During my three years on the USS Elliot (DD-967) I listened to a lot of music. When we were in-port San Diego I was getting introduced to alternative music through 91X. At sea, the collective CD collection of my shipmates was the soundtrack. I heard many artists I wouldn’t otherwise have heard. Nirvana, De La Soul, Big Daddy Kane. Some I hated. Others I hated but later learned to love. And then there was Tom Petty.
Of course, you couldn’t grow up as a radio listener in the South without knowing Tom Petty so I’d been a fan from way back. Full Moon Fever came out just before I went on deployment, though and it earned a special place in my preferred music rotation. I don’t even remember which one of my shipmates owned it, but we played the hell out of that CD. And I never got tired of it.

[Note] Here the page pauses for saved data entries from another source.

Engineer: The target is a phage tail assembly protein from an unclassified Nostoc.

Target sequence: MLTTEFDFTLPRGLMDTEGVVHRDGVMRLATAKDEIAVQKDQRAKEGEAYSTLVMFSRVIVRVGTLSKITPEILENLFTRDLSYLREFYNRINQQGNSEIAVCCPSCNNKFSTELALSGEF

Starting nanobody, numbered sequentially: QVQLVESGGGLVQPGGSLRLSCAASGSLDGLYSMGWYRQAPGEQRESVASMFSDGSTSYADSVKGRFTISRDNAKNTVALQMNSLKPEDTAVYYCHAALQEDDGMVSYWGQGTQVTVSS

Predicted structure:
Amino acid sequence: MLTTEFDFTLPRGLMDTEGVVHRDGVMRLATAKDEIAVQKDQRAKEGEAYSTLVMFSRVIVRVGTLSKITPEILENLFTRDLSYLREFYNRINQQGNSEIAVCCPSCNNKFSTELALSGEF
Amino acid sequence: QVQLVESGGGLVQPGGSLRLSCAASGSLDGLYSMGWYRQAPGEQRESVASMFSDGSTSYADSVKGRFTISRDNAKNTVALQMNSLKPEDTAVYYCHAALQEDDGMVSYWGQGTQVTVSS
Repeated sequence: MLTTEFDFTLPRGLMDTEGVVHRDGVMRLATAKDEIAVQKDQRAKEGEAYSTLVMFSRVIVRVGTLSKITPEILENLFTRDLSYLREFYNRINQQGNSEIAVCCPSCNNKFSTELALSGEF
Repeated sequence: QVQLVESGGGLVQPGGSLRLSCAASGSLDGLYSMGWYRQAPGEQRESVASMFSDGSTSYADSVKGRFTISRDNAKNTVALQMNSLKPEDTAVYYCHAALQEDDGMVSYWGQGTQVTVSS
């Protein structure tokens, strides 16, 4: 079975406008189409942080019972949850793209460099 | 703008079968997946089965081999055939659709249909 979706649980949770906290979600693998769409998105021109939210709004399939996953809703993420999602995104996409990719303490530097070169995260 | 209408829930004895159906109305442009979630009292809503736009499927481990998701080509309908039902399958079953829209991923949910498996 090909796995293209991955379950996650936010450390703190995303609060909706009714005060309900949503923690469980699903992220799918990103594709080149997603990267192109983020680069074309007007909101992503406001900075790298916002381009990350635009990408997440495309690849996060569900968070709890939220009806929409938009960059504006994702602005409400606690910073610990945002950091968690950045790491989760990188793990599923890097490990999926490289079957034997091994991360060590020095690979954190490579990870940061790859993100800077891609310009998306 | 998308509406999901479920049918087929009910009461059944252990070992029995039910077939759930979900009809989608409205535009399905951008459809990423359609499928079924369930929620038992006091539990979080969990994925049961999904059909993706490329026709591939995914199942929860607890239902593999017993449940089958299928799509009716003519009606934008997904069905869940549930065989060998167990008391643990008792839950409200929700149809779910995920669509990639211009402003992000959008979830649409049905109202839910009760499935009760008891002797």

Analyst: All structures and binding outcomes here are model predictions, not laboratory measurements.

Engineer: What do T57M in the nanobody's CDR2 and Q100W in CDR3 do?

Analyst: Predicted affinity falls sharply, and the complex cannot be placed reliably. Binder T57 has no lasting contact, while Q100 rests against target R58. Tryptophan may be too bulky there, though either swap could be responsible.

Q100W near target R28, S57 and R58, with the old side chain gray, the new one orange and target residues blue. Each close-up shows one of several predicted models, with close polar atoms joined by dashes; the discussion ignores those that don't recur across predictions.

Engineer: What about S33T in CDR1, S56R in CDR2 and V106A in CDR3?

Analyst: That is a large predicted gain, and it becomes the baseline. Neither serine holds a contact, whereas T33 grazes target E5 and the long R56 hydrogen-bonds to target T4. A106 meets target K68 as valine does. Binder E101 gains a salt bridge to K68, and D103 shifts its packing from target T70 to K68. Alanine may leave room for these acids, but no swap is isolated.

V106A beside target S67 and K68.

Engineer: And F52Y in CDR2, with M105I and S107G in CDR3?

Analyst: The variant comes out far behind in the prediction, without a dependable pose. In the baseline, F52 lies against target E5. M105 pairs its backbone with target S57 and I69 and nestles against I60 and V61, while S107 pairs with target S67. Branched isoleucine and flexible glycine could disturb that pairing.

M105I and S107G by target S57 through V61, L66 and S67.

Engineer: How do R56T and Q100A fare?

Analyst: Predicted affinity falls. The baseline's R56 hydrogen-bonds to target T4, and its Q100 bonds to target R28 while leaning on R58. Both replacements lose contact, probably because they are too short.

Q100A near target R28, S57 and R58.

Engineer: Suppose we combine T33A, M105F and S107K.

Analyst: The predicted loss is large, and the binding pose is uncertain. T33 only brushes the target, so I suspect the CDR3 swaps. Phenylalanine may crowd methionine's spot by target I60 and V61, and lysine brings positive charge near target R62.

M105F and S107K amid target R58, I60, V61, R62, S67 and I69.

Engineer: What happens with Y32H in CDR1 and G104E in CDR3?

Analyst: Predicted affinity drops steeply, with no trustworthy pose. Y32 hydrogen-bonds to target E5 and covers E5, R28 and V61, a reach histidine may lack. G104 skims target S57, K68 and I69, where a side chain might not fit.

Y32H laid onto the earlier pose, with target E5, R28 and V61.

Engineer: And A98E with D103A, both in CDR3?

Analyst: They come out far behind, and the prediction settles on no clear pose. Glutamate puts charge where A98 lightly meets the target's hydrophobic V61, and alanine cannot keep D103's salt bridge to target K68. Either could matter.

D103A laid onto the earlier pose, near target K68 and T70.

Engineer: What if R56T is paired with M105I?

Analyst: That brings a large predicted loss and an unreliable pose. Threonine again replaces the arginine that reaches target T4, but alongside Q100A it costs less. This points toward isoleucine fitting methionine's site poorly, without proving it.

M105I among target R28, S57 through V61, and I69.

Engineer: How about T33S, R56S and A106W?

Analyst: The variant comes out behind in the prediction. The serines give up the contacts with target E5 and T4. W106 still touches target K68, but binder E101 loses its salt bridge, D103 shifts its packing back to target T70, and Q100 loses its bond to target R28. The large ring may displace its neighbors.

Thanks for the music, Tom. You were one hell of a rocker and a great guy.
This is not the way things were supposed to happen.
When I sat down with Petty in the outer room of the cozy but fully equipped recording studio at his home above Malibu beach, the idea was for him to reflect on the wildly successful 40th anniversary tour he and the Heartbreakers had wrapped less than 48 hours earlier at the end of three sold-out nights at the Hollywood Bowl.
It was a triumphant stand particularly rewarding to Petty, a Florida transplant who considered himself and his band mates California adoptees. He said as much from the stage each night, noting how the Heartbreakers, although composed entirely of musicians born or raised in and around Gainesville, Fla., had been born at the Village Studios in West Los Angeles.